* _What the task asks_
Write out again, word for word, the lines below from the line that holds "Client: Is F" through the line that holds "F to W at position 100 and", omitting pictures.

==============================

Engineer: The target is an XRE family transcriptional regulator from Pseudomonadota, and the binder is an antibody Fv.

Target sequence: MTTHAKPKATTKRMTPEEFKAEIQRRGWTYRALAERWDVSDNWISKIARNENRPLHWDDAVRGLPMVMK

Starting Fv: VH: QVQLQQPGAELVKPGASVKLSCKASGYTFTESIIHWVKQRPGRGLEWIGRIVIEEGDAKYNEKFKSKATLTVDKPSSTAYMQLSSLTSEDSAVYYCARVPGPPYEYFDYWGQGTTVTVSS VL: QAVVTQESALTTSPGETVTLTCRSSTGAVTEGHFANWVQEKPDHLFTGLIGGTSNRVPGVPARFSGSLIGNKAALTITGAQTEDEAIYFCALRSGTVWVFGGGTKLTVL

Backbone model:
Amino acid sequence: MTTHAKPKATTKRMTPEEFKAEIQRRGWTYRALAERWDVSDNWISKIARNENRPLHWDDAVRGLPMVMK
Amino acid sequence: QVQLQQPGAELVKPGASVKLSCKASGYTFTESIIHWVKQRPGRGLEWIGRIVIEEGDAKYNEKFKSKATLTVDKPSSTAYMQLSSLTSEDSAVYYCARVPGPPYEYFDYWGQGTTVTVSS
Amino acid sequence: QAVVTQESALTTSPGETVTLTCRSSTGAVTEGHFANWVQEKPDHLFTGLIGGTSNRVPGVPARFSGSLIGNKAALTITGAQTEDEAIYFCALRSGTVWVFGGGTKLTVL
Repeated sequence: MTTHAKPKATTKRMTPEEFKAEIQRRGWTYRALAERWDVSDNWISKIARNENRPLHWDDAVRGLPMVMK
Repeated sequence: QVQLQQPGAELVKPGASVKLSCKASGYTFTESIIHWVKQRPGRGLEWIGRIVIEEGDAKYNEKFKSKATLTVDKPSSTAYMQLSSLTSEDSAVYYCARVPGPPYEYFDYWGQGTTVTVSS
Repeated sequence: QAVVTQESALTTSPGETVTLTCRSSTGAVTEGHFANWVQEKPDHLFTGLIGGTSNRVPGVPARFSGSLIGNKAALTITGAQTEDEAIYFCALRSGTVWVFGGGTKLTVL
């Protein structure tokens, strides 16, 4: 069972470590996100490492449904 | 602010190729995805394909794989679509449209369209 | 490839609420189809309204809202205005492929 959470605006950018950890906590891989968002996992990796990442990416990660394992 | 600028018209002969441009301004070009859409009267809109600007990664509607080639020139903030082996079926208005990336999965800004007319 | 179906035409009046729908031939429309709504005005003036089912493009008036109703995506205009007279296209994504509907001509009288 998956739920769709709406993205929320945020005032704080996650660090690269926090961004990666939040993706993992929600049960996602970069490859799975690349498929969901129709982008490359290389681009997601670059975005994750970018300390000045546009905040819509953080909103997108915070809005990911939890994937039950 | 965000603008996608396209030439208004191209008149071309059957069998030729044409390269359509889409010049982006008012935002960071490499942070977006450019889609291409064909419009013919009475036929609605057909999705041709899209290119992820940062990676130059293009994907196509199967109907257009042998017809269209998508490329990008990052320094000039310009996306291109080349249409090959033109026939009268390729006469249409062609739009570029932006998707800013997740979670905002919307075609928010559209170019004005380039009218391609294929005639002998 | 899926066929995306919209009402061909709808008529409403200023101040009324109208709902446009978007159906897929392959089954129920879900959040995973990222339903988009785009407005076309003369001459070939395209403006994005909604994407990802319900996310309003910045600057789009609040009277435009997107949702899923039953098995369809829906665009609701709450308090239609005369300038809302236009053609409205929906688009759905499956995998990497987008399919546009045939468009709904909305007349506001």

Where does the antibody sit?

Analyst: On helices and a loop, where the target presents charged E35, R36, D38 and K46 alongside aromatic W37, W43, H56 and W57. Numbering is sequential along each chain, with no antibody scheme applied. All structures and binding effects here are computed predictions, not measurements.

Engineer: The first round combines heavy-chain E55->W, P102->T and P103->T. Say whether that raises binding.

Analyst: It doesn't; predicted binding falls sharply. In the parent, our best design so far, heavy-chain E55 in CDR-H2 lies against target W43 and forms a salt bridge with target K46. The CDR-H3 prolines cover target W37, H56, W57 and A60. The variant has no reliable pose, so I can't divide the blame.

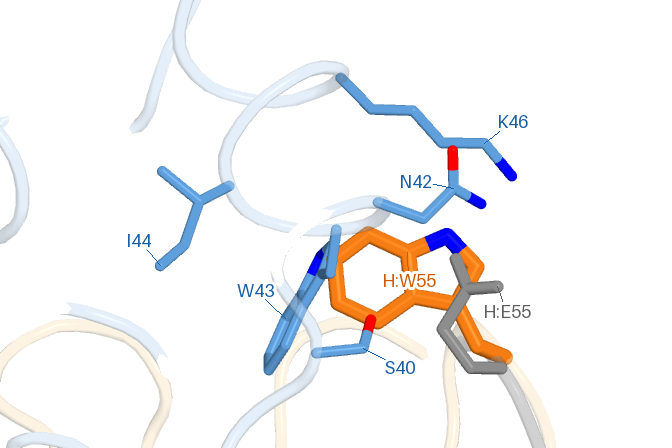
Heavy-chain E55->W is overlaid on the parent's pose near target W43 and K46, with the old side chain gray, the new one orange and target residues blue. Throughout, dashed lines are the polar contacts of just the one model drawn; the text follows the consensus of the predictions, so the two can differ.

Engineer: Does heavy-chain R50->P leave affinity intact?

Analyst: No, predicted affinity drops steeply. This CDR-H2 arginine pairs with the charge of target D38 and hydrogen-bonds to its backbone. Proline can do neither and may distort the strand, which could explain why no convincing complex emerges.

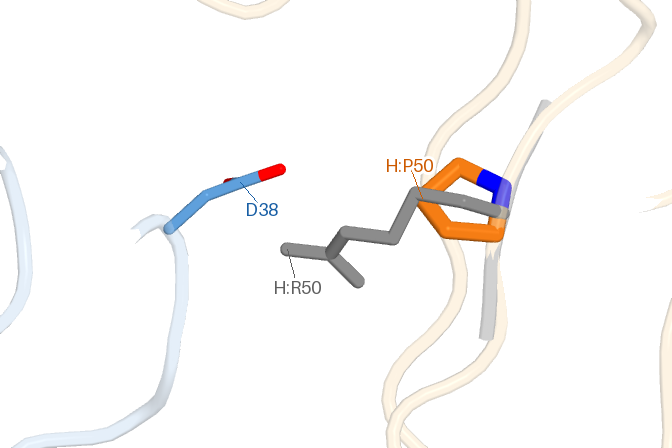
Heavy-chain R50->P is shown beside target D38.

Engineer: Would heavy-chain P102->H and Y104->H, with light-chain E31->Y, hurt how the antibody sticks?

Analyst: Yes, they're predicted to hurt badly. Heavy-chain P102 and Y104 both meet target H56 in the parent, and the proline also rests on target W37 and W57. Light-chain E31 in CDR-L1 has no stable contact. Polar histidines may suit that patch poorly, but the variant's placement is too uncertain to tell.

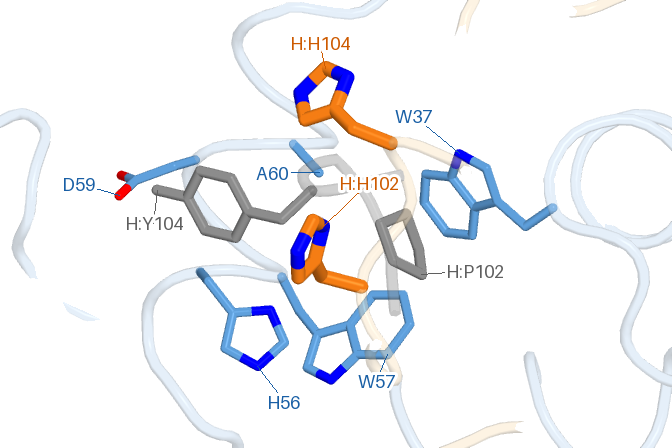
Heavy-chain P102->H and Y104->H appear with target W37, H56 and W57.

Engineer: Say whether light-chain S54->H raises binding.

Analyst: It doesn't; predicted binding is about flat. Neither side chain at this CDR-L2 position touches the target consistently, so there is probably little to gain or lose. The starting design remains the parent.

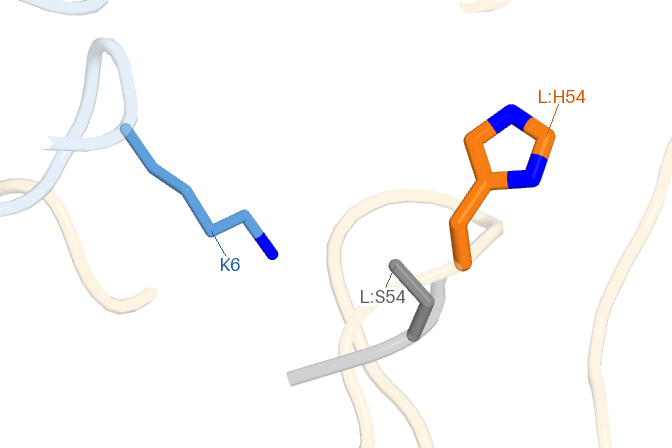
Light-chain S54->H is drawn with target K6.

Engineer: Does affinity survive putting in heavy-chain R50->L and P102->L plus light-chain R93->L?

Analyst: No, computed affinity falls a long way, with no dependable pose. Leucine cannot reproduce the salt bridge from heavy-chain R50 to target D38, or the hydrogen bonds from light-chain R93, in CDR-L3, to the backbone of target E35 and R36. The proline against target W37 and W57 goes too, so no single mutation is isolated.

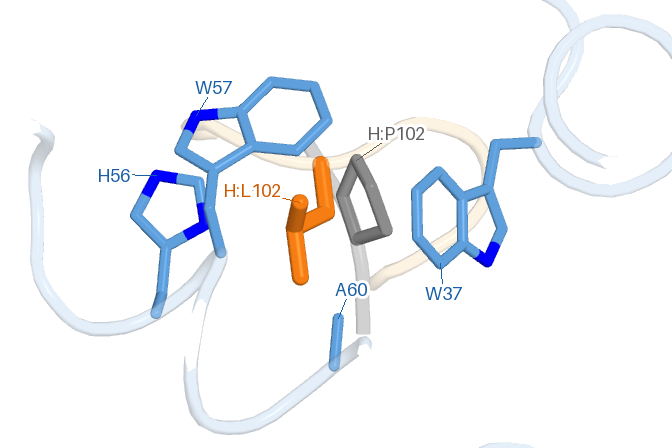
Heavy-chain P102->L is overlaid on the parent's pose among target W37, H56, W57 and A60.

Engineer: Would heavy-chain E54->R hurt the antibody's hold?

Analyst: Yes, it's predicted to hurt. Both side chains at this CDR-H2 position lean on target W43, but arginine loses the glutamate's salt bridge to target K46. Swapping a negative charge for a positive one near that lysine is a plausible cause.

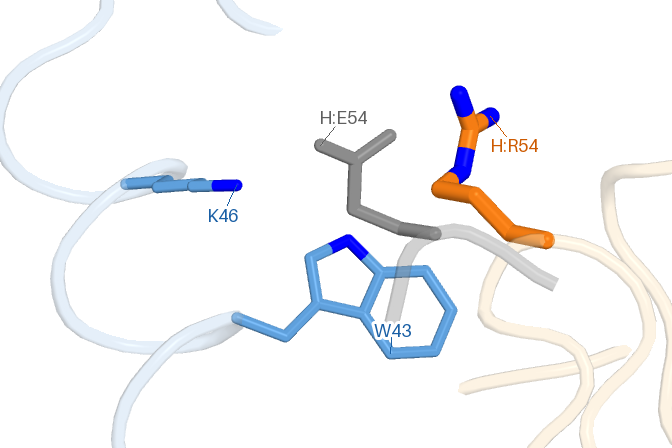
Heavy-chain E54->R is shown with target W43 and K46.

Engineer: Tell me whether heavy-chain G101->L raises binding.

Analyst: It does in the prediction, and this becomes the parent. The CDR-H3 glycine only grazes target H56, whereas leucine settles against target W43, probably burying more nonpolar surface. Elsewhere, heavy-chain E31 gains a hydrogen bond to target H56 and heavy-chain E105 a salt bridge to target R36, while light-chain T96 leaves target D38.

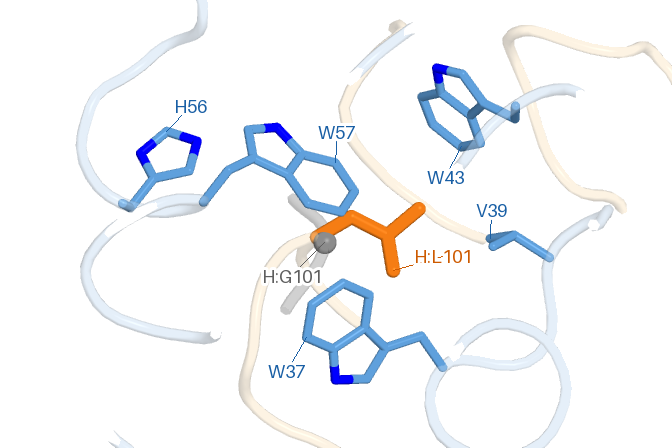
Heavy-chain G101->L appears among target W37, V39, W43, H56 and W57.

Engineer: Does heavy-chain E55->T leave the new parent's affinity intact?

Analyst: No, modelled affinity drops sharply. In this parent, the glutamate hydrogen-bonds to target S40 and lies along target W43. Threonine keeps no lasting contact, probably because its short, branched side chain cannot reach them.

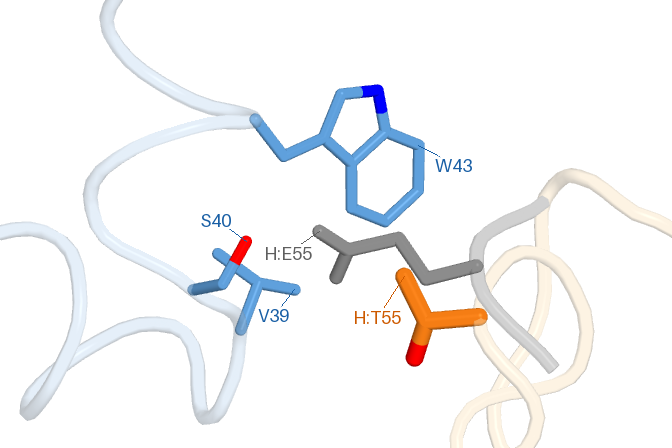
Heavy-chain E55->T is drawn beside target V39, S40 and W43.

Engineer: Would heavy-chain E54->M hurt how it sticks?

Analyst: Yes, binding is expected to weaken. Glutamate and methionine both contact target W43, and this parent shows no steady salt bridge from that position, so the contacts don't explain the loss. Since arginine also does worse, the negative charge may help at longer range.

==============================

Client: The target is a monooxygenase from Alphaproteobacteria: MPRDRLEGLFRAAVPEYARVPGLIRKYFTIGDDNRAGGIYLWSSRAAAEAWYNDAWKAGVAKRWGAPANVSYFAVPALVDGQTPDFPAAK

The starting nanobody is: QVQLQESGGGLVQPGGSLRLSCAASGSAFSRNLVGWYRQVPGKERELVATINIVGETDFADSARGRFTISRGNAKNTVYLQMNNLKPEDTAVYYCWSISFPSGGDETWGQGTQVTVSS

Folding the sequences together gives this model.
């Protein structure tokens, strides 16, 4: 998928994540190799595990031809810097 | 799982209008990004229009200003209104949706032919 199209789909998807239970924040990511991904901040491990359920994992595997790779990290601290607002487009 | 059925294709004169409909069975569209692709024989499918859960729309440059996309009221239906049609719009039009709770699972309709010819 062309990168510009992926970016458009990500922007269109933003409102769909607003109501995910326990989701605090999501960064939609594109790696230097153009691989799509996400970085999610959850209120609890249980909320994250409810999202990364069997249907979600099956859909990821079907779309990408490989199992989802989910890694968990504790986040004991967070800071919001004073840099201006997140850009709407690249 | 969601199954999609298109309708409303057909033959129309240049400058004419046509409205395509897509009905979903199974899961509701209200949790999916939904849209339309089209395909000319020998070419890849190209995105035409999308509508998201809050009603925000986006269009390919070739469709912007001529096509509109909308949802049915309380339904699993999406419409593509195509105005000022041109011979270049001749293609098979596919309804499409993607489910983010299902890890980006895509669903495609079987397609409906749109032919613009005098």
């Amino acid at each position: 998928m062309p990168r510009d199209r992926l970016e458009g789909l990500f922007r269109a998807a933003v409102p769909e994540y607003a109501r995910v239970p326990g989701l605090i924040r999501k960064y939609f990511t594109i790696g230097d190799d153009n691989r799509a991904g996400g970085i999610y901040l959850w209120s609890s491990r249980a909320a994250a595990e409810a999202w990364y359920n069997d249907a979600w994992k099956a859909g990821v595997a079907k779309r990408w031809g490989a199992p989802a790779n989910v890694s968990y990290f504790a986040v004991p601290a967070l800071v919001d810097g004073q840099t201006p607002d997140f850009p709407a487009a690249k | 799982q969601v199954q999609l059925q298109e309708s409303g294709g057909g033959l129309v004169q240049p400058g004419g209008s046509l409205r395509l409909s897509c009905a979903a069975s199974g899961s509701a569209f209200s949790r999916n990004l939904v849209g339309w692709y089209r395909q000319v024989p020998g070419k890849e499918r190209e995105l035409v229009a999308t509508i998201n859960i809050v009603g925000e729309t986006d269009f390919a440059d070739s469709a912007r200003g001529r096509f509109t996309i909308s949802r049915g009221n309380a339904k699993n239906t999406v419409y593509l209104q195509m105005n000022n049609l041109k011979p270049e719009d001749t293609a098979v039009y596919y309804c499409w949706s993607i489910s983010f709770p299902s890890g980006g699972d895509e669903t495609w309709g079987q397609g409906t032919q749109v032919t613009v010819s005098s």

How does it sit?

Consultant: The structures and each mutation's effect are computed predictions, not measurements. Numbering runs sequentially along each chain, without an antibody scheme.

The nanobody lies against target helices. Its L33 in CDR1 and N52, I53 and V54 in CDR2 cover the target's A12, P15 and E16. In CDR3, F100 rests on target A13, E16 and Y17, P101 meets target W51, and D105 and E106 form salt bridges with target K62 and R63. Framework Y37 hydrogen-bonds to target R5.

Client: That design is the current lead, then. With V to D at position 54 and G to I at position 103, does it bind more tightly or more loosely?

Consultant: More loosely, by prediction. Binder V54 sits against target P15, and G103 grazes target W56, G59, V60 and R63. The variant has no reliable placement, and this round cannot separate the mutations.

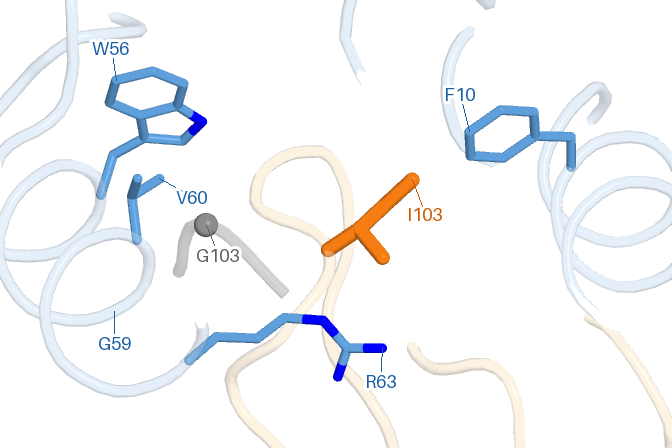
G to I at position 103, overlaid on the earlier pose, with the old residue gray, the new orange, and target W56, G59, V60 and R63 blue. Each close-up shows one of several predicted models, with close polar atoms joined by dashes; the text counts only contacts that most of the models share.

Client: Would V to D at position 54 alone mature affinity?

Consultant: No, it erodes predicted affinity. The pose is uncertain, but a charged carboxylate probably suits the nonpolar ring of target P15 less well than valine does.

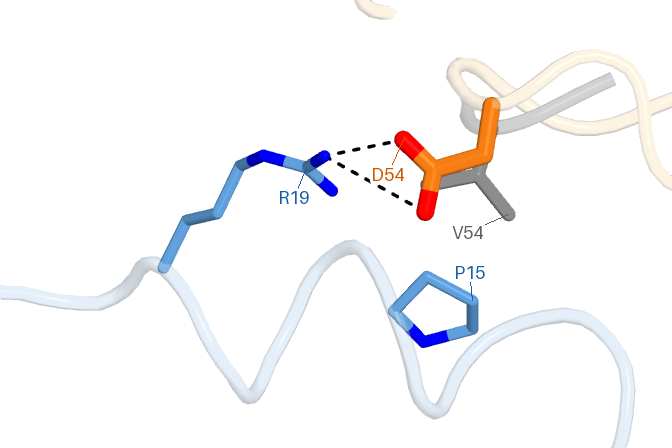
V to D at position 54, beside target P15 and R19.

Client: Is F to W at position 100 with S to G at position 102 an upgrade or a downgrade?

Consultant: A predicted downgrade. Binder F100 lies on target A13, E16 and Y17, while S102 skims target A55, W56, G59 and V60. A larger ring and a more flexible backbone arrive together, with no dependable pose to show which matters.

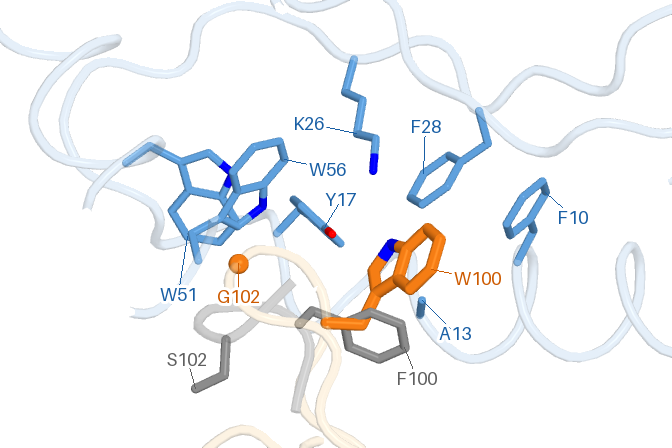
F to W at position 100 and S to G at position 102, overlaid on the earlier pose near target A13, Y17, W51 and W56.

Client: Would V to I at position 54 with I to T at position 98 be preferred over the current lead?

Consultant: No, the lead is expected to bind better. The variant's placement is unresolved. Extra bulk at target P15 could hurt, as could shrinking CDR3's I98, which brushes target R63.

==============================

* _Output of the exercise_
Client: Is F to W at position 100 with S to G at position 102 an upgrade or a downgrade?

Consultant: A predicted downgrade. Binder F100 lies on target A13, E16 and Y17, while S102 skims target A55, W56, G59 and V60. A larger ring and a more flexible backbone arrive together, with no dependable pose to show which matters.

F to W at position 100 and S to G at position 102, overlaid on the earlier pose near target A13, Y17, W51 and W56.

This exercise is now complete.